STRUTHERS Pay raises for officials receive initial reading
Council lacked the six votes needed for emergency passage.
By PETER H. MILLIKEN
VINDICATOR STAFF WRITER
STRUTHERS -- By a 5-2 vote, city council gave first reading to an ordinance that would give an immediate 10 percent pay increase to the mayor and various increases for other city officials.
Another special meeting to give the ordinance a second reading was set for 6:30 tonight, and council has its regular meeting scheduled for Monday.
Three readings are needed for passage unless six council members favor the measure and enact it as an emergency. Council has seven voting members, and the council president votes only to break a tie. For the raises to take effect, the ordinance must pass by Dec. 31 because state law prohibits raises being given to elected officials in midterm.
Opponents of measure
Voting against the ordinance Wednesday night were Councilman Daniel R. Yemma, D-3rd, who said he thought the mayor's initial raise was excessive, and Councilman Terry P. Stocker, D-4th, who said he wanted separate votes on the raises for the different city officials.
Councilman Dexter A. Hollen, D-at large, finance and legislation committee chairman, said he thought the raises were justified. He noted that the mayor hadn't had a raise since 2000 and said council typically has enacted the raises in one combined vote.
"I think they're fair raises, and I think they're consistent with what we've done for the other employees," Hollen said.
If the ordinance passes, the salary for Mayor Dan Mamula, who has just been re-elected to his fourth four-year term, will go from $34,500 to $37,950 annually, effective Jan. 1, 2004; $39,089 Jan. 1, 2005; $40,261 Jan. 1, 2006; and $41,468 Jan. 1, 2007.
The city auditor's pay would stay at $47,380, and the treasurer's would go from $9,000 to $10,000 a year beginning Jan. 1, 2004. The council president's salary will stay at $8,400 a year, and the other council members will remain at $8,500 annually.
The law director's pay would go from $30,182 to $31,087 effective Jan. 1, 2004; $32,020 Jan. 1, 2005; $32,981 Jan. 1, 2006; and $33,970 Jan. 1, 2007.
Parks meeting
In a meeting of the park and recreation committee immediately before the full council meeting, members discussed the recent announcement by Mill Creek MetroParks that Helena Uber, Yellow Creek Park manager, was being reduced from full-time to part-time status along with two MetroParks naturalists.
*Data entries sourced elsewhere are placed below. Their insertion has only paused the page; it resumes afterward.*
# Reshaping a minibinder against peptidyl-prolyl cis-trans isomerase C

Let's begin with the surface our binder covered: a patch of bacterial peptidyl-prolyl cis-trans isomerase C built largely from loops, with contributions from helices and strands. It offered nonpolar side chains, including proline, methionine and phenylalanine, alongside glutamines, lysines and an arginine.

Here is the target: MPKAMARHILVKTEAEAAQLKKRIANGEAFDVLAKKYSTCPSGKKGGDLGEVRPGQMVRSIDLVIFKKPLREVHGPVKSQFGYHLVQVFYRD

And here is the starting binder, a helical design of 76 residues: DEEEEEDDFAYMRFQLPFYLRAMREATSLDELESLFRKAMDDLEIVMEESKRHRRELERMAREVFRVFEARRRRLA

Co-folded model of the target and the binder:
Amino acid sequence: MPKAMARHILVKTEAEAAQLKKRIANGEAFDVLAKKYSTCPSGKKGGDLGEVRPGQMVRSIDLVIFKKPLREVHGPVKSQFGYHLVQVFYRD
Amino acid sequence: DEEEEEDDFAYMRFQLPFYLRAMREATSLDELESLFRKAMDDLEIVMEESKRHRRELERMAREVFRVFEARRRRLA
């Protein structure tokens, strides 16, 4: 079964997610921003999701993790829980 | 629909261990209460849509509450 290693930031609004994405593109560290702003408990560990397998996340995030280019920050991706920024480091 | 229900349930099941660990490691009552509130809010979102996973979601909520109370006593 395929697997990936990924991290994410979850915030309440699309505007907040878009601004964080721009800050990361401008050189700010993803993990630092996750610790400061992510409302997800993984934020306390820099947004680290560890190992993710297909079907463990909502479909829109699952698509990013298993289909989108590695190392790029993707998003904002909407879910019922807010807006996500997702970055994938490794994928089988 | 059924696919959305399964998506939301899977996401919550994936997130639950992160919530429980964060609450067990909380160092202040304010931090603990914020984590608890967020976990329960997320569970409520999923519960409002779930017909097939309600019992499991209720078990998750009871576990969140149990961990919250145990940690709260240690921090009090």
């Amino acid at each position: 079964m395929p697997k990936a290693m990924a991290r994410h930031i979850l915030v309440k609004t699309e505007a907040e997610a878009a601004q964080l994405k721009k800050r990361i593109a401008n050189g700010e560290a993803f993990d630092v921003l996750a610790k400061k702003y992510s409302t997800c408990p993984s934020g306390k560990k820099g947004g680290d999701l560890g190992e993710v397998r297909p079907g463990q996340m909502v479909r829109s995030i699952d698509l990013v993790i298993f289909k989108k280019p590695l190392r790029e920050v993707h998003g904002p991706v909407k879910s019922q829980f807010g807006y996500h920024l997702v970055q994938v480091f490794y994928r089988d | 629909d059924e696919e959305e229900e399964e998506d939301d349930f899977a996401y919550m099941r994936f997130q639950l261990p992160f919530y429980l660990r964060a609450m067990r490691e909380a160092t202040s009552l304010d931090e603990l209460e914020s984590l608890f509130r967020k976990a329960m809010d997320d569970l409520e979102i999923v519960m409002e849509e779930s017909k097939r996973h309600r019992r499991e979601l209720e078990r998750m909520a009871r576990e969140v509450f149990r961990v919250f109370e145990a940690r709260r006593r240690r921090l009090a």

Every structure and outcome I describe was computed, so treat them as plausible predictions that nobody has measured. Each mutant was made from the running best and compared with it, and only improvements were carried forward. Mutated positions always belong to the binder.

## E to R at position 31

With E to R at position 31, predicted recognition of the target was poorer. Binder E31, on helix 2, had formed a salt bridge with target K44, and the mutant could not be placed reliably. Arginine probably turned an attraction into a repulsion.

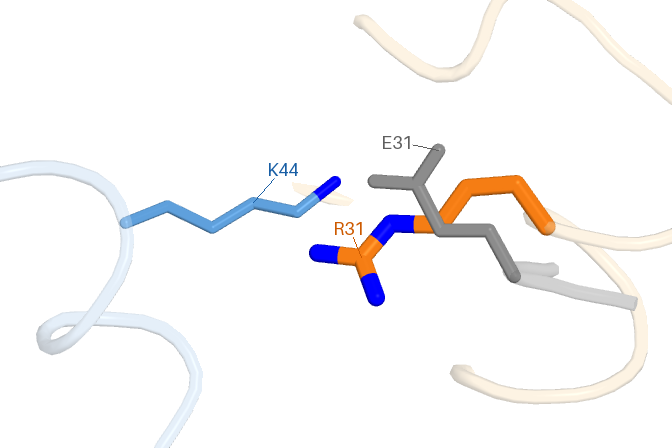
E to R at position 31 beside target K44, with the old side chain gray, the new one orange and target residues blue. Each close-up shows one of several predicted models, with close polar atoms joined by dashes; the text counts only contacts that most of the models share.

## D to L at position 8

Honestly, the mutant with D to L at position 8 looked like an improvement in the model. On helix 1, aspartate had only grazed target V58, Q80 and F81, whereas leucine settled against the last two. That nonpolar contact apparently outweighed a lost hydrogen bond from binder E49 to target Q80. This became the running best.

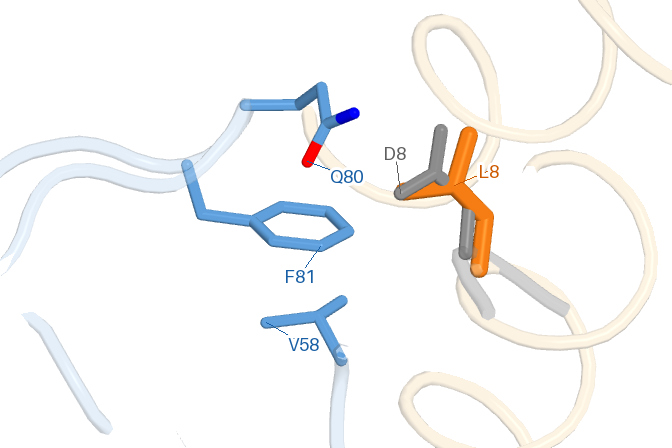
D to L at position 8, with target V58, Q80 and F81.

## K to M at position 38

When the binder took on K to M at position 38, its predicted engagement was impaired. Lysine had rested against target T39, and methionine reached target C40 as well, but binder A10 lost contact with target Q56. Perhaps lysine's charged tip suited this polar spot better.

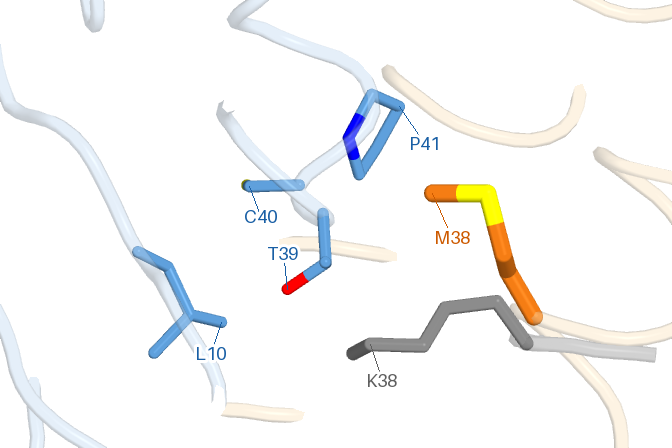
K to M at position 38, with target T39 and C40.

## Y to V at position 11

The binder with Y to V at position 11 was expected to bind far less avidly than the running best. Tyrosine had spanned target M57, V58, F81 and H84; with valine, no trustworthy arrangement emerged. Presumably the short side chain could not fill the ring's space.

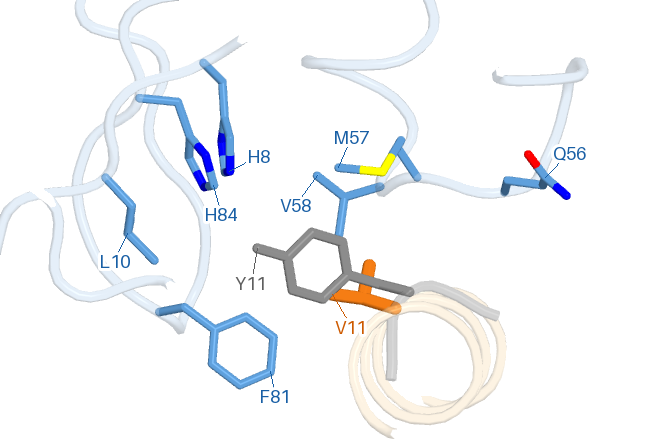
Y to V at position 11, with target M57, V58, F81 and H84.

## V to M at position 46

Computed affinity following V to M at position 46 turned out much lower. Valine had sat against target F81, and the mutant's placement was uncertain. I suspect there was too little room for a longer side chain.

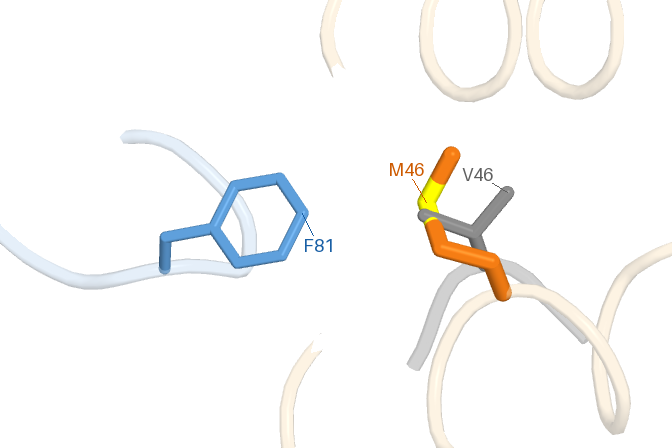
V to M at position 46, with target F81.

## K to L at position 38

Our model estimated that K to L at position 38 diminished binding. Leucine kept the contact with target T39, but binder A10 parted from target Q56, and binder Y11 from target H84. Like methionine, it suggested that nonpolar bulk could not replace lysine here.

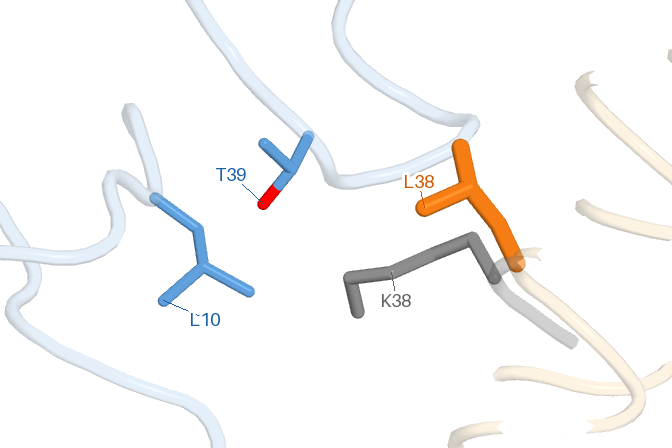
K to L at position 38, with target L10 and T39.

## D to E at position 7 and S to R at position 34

Yemma, the committee chairman, said MetroParks officials, with whom he met Tuesday, had convinced him that the cutback wouldn't adversely affect services delivered at the city's Yellow Creek Park, which the MetroParks system manages.
But Nancy Uber of Struthers, mother of the park manager, and Rosemary Sontich of Poland Township, formerly of Struthers, said they thought the park's public education function would suffer because of the cutback.
Sontich, a former owner of the 1920s vintage house in Yellow Creek Park, said she hopes MetroParks officials will preserve that structure, which the park manager will be moving out of next year.
MetroParks officials have said park employees will be moving out of park-owned houses in a cost-cutting move. Helena Uber has lived in the house rent-free for the 11 years she has been park manager.